Periodic Reporting for period 1 - PVOP (Digitalising the PV sector for the era of Terawatts)
Berichtszeitraum: 2024-05-01 bis 2025-10-31
The EU has responded with an ambitious framework—the Green Deal, Climate Law, REPowerEU and Fitfor55—promoting electrification and renewables. Solar PV is expanding rapidly: REPowerEU targets 320 GW of new capacity by 2025 and nearly 600 GW by 2030. SolarPower Europe indicates these goals may be reached early: in 2022 the EU had 209 GW installed and may reach 590 GW by 2026.
Yet this rapid growth brings challenges. PV systems underperform: studies show plants generate 6.3% less than expected. At 1 TW, recovering 75% of these losses would yield 47 GW—more than EU installations from 2018–2020—and €4,072M annually. Causes include undetected failures and the inability of current tools to process huge SCADA datasets. With plants now reaching 300–500 MW or more, engineering teams are overstretched, managing roughly 250 MW per person.
Battery integration could boost performance and flexibility but remains underused due to costs, lack of optimisation tools and regulatory gaps, especially for co-located or centralised storage.
PVOP seeks to address these issues with eight innovative solutions based on models, digital twins and AI combined with expert knowledge. It will apply advanced AI and Big Data to real PV data to uncover causal links behind failures and develop robust solutions. Needs will be validated through Open Science with stakeholders, iterating up to TRL 7. Outputs will include best-practice guidelines and regulatory recommendations, supporting EU goals for climate neutrality and energy autonomy.
PVOP’s overarching goal is to digitalise the PV sector to ensure profitability and meet the 600-GW REPowerEU target by 2030.
Its three specific objectives are:
SO1: Increase PV portfolio performance by 4.7% and cut O&M costs by 32% through near-automatic assessment and fault detection.
SO2: Improve grid-friendly integration, flexibility and energy trading through storage.
SO3: Support EU-wide adoption to ensure PV capacity reliably delivers expected electricity.
In the first project period, activities focused on two main lines:
• Developing concepts for PV plant sensor solutions, AI-based fault-detection tools and storage-management strategies. Key Performance Indicators (KPIs) were also proposed to assess whether these solutions function properly.
• Based on these concepts, alpha versions of the solutions were created—laboratory prototypes validated under controlled conditions.
Validation tests quantified the KPIs and delivered very satisfactory results, allowing the project to enter its second phase with solid expectations. The next step is the development of beta versions of the technical solutions, which will be validated in real PV plants under real operating conditions.
- R1: Sensorisation toolkit to measure the operating variables with low uncertainty.
- R2: Free-access tool for the simulation of the PV plants productivity with digital twins adjusted with sensor data.
- R3: AI-based Electricity Market Prediction Tool.
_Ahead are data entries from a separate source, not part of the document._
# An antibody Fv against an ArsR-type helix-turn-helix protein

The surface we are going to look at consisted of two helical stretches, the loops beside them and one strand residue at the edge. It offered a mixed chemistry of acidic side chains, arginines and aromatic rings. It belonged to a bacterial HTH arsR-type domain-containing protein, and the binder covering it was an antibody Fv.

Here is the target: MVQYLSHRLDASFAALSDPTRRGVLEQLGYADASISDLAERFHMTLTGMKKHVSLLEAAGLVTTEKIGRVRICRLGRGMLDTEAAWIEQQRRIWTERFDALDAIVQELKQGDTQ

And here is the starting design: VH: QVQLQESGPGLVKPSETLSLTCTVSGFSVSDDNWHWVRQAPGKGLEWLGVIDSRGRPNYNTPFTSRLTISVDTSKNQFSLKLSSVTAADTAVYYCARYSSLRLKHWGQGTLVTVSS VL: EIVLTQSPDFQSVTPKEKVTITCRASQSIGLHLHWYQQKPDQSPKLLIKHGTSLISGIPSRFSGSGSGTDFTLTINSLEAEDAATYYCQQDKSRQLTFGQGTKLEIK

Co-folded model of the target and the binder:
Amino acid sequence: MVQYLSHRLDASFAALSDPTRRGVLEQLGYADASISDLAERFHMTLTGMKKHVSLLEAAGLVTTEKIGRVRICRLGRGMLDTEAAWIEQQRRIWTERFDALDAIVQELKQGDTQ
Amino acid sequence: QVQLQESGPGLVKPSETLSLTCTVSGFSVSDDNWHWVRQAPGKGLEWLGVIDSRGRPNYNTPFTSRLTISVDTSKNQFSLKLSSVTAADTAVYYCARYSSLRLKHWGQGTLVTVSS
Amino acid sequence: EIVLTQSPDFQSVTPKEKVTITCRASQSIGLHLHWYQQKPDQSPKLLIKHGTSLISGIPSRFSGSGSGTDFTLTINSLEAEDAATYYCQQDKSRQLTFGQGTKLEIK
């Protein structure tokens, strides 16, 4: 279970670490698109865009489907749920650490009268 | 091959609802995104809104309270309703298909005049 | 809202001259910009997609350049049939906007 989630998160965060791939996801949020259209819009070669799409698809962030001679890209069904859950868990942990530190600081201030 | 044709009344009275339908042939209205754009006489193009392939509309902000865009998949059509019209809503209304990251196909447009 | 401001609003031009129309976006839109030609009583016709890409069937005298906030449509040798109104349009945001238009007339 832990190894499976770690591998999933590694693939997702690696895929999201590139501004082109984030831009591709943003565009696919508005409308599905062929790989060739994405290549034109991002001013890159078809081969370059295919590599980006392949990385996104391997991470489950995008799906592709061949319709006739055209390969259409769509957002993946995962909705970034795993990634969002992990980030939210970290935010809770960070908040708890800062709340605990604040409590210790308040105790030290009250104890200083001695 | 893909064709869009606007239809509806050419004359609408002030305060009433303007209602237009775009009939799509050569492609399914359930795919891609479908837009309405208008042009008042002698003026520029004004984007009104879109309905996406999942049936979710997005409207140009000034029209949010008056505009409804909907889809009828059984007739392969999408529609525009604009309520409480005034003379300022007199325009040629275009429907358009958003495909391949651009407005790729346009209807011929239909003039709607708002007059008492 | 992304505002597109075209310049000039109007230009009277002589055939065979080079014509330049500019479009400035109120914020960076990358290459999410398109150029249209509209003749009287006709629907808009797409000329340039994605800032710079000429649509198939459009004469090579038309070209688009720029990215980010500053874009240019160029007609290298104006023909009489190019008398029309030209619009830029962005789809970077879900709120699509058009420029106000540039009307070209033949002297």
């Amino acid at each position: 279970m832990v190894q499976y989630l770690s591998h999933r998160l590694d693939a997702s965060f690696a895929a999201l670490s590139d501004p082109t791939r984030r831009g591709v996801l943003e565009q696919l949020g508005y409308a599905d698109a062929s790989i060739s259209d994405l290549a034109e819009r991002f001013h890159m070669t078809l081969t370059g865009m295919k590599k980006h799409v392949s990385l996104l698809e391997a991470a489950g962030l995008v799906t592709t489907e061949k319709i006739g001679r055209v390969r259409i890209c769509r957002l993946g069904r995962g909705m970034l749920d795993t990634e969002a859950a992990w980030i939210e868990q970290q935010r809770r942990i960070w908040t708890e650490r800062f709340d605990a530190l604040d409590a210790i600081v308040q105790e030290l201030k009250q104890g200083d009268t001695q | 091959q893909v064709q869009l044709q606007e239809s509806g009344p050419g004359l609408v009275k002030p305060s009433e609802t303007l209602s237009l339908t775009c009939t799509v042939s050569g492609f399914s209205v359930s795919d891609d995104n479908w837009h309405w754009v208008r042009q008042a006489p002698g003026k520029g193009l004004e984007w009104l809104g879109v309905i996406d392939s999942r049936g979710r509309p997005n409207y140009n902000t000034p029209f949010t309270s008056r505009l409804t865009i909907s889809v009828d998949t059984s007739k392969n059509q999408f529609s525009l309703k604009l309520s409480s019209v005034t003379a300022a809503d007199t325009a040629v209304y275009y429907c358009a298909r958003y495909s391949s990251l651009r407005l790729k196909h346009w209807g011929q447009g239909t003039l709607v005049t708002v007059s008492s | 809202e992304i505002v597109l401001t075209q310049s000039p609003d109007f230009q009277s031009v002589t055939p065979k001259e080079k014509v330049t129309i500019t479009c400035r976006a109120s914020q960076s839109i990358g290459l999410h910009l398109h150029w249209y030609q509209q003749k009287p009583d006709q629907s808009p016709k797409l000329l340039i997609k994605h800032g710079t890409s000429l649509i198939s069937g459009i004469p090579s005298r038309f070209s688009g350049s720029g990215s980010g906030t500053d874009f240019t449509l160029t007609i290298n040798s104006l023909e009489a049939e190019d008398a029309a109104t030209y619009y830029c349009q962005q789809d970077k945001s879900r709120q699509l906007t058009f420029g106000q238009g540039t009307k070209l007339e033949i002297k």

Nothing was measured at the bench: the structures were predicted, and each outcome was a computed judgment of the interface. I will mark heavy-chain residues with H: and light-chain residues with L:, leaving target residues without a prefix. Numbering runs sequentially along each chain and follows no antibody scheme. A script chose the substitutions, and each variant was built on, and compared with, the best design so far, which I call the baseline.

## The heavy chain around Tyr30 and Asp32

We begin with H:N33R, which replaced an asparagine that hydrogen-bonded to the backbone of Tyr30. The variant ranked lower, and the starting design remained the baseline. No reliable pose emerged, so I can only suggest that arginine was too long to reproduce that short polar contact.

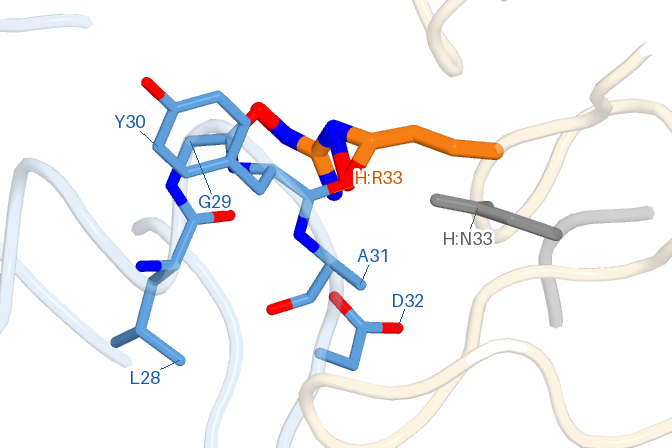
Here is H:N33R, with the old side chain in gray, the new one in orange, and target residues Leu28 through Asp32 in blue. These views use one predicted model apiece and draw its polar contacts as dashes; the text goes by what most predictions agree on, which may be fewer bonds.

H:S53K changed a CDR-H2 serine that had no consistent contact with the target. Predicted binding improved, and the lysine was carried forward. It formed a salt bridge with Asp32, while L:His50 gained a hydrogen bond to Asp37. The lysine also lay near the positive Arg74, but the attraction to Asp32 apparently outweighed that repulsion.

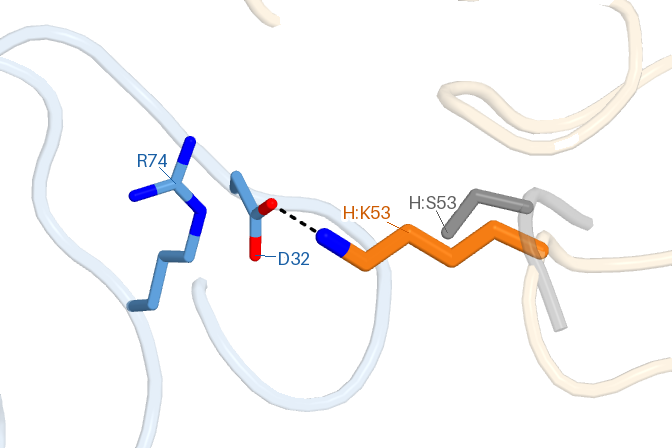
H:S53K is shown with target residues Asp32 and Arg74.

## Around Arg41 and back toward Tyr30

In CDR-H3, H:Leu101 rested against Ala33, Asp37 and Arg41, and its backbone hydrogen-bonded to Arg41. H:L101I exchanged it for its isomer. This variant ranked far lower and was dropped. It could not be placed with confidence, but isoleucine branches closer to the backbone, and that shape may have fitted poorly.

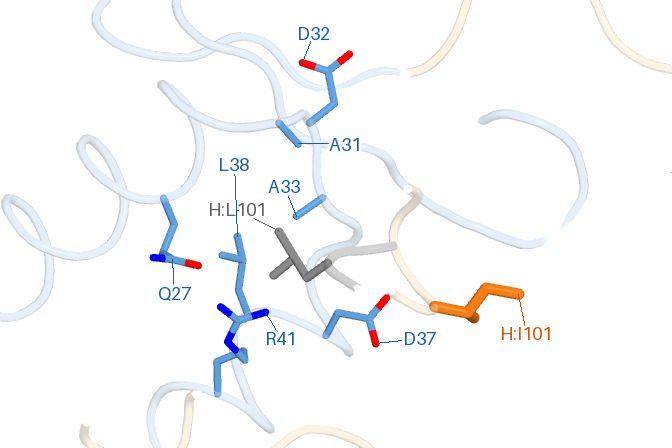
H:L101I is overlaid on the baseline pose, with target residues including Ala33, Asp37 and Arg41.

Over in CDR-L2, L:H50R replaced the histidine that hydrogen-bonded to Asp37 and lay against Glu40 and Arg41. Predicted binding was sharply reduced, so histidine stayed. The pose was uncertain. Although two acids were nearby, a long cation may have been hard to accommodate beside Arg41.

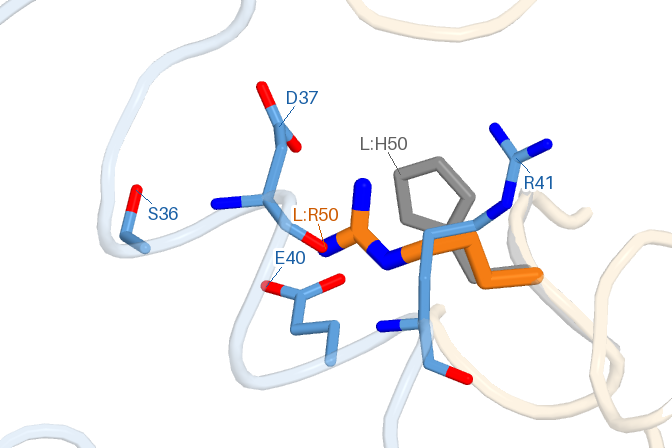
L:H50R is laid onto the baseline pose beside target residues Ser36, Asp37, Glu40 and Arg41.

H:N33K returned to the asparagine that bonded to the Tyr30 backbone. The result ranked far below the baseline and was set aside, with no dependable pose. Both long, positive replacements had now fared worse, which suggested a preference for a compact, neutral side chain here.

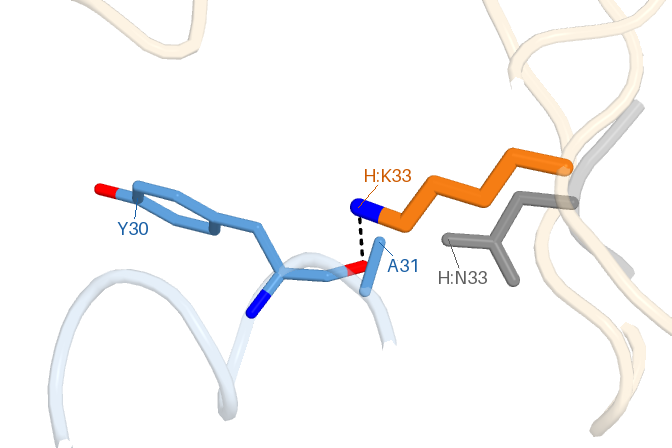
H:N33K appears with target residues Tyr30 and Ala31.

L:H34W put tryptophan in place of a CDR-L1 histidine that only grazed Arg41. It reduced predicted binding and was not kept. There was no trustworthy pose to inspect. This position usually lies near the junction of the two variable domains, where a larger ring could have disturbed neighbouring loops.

- R4: Smart tracking control for large mono and bifacial single-axis tracking PV plants over terrain of arbitrary orientation and slope taking into account diffuse irradiance conditions and extreme meteorological events.
- R5: AI-based smart control system of PV plants with batteries with weather and electricity market forecasts to maximise the energy trading.
- R6: Near 100% automatic AI-based system based on a family of algorithm for faults detection and diagnosis and optimisation of resources in PV plants.
- R7: Near 100% autonomous aerial inspection and fault detection system based on the integration of AI and high temporal and spatial resolution multispectral aerial imaging solutions.
- R8: Near 100% automatic and predictive PV asset management software to maximise performance and optimisation of asset O&M management based on multi-level KPIs and integrating data from sensors, images and reports from O&M teams.
- R9: Policy recommendations to improve design practices, policies and decision making, and to raise consumer awareness.
- R10: Guide of best practices in the design of PV plants for good sensorisation and implementation of AI-based systems for automated operation.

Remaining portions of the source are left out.